Der Ursprung supermassereicher Schwarzer Löcher in den Zentren von Galaxien ist eines der größten Rätsel der Astronomie. Diese Objekte könnten entweder bereits früh im Universum mit großer Masse entstanden sein oder im Laufe der Zeit durch das Ansammeln von Materie und durch die Verschmelzung mit anderen Schwarzen Löchern gewachsen sein. Wenn ein supermassereiches Schwarzes Loch ein anderes massereiches Schwarzes Loch verschlingt, entstehen Gravitationswellen, die sich als kleine Erschütterungen in der Raumzeit durch das Universum bewegen.
Vor knapp zehn Jahren gelang Astrophysikern zum ersten Mal der direkte Nachweis von Gravitationswellen, welcher der Astronomie ein neues Fenster ins Universum öffnete. Bisher konnten diese Gravitationswellen jedoch nur von relativ kleinen Schwarzen Löchern gemessen werden, die das Endstadium schwerer Sterne darstellen. Das Erkennen der Signale von Paaren weitaus schwerer Schwarzer Löcher ist mit heutiger Technologie nicht möglich, da die Detektoren nicht empfindlich genug auf die extrem niedrigen Frequenzen dieser Gravitationswellen reagieren. Zukünftige Missionen wie die von der ESA geleitete LISA (Laser Interferometer Space Antenna) sollen dies ändern. Dennoch bleibt die Detektion der massereichsten Schwarzen Loch Paare eine große Herausforderung.

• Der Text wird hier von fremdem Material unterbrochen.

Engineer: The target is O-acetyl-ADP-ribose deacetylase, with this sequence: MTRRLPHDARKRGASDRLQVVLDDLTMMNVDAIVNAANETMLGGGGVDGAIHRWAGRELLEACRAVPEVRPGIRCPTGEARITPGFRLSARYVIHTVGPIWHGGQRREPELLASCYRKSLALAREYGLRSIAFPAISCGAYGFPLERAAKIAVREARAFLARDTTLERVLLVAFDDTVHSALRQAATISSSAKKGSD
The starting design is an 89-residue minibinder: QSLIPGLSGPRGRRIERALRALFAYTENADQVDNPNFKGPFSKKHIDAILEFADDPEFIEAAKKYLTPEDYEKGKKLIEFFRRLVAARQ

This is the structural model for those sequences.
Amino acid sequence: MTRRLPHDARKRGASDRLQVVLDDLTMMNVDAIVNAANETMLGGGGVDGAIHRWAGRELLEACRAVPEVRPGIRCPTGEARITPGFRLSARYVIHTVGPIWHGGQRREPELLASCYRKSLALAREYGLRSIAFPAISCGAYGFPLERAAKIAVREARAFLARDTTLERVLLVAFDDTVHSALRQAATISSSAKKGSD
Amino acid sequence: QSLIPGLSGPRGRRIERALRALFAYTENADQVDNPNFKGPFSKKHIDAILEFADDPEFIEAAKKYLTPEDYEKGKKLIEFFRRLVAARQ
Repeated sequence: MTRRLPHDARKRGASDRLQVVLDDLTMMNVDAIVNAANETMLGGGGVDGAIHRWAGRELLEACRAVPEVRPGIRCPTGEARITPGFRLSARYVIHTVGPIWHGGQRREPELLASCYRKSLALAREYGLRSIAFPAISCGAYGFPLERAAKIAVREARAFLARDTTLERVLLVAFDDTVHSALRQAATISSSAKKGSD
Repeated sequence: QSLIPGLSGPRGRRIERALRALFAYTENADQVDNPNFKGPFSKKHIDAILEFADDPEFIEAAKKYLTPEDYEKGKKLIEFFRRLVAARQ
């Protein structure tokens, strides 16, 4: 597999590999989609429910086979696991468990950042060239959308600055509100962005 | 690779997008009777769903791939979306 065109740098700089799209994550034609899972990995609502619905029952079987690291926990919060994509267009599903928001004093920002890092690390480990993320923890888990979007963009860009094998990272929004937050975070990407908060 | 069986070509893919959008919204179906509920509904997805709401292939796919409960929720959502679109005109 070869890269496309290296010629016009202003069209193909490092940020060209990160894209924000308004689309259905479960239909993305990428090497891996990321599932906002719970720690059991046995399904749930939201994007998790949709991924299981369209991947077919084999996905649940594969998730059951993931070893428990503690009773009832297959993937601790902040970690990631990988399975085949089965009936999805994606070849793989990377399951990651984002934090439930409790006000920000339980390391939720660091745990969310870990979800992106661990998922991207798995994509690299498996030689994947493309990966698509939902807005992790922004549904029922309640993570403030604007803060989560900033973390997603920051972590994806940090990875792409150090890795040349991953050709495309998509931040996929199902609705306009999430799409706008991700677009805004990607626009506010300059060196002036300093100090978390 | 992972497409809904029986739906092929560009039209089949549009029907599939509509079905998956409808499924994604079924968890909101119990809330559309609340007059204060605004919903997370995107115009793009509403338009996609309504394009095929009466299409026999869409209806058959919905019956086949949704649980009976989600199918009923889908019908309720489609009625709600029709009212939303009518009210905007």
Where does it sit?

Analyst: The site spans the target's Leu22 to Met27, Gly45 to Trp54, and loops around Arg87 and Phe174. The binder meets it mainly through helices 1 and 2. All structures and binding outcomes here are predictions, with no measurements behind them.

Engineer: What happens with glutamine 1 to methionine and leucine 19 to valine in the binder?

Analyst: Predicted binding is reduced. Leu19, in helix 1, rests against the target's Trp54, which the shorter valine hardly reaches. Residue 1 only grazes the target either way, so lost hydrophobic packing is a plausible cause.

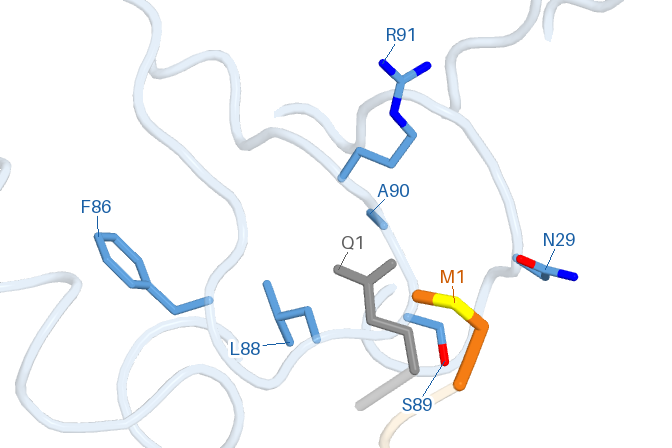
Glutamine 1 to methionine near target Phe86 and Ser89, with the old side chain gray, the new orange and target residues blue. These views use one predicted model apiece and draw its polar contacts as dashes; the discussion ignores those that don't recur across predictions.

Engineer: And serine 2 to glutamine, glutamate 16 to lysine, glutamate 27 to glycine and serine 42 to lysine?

„Unsere Idee funktioniert im Grunde wie das Hören eines Radiosenders. Wir schlagen vor, das Signal von Paaren kleiner Schwarzer Löcher ähnlich wie Radiowellen zu nutzen. Die supermassereichen Schwarzen Löcher verhalten sich dabei ähnlich wie die Radiomusik, die in Form einer Frequenzmodulation (FM) des empfangenen Signals übertragen wird“, erklärt Jakob Stegmann, Hauptautor der Studie und Postdoktorand am MPA. „Das Neue an dieser Idee ist, hohe Frequenzen zu nutzen, die leicht zu erkennen sind, um niedrigere Frequenzen zu messen, die unsere Instrumente eigentlich nicht detektieren können.“
Aktuelle Ergebnisse von pulsar timing arrays unterstützen bereits die Existenz von verschmelzenden supermassereichen Schwarzen Loch Paaren. Diese Beweise sind jedoch indirekt und resultieren aus dem kollektiven Signal vieler entfernter Paare, die effektiv ein Hintergrundrauschen erzeugen.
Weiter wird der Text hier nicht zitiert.